The other thing a trainer does, which matters even more, is install the habit. You show up because you paid, because someone is waiting, because you cannot ghost a person the way you can ghost an app. The appointment is the scaffolding the habit is built on. After six months, the habit holds the appointment up; for the first six months, the appointment holds the habit up. You need the scaffolding. Pay for the scaffolding.

The honest limit of trainers

Here is the thing trainers cannot do, and the thing you eventually have to do for yourself.

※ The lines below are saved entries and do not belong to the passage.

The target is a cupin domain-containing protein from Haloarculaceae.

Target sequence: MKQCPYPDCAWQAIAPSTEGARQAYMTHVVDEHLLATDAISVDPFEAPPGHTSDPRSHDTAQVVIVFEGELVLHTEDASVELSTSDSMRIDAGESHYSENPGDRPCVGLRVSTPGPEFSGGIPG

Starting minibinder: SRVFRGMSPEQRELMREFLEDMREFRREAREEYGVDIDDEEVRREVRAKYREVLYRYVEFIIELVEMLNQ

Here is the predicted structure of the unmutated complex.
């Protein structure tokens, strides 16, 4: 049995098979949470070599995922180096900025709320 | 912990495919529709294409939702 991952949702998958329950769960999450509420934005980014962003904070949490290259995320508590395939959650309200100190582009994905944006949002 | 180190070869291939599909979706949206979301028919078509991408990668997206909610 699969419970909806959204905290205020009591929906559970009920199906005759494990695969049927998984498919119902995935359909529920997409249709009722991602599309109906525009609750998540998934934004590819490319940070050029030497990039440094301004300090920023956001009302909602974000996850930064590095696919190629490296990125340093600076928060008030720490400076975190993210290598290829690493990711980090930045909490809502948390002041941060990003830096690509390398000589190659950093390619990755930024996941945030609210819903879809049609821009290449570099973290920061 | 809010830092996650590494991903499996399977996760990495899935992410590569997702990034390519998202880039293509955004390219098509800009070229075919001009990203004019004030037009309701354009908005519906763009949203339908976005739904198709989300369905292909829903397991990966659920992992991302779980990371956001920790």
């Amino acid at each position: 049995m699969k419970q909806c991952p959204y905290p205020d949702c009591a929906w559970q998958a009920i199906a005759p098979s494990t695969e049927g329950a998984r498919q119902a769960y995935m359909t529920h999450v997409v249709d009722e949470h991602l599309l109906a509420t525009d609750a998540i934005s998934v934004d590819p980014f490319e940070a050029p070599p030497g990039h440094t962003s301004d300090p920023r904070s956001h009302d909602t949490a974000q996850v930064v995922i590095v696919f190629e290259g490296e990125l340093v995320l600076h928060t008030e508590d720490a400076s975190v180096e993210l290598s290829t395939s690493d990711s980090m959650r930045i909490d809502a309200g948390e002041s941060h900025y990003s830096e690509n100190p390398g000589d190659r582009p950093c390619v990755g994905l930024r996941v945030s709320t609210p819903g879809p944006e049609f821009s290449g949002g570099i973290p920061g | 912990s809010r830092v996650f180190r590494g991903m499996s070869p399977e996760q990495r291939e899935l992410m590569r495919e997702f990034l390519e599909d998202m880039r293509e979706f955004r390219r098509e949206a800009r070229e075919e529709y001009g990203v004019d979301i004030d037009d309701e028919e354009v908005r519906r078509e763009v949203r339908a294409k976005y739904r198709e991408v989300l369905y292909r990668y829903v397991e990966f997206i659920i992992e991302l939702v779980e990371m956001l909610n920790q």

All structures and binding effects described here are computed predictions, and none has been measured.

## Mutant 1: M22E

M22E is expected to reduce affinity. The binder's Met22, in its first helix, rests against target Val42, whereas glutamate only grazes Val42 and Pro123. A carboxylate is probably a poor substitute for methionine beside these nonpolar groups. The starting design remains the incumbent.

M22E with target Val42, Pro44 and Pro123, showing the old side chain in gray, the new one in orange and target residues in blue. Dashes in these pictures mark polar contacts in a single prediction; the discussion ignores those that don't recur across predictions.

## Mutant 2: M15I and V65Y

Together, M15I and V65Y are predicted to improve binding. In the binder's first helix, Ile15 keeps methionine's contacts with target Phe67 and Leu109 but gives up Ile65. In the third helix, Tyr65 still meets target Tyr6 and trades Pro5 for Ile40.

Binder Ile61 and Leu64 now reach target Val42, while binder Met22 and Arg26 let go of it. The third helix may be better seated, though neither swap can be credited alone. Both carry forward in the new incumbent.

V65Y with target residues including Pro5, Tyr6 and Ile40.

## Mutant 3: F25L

A trainer’s job is to meet you where you are and to keep you there safely. That second part — safely — is where the relationship has a ceiling. Every trainer is operating under liability constraints, gym policies, certification rules, and the basic human discomfort of being the person who pushed a paying client into a redline. A good trainer will get you into the discipline. A great trainer will get you strong. Almost no trainer will push you to the wall, because the wall is where lawsuits live, and they cannot afford to live there.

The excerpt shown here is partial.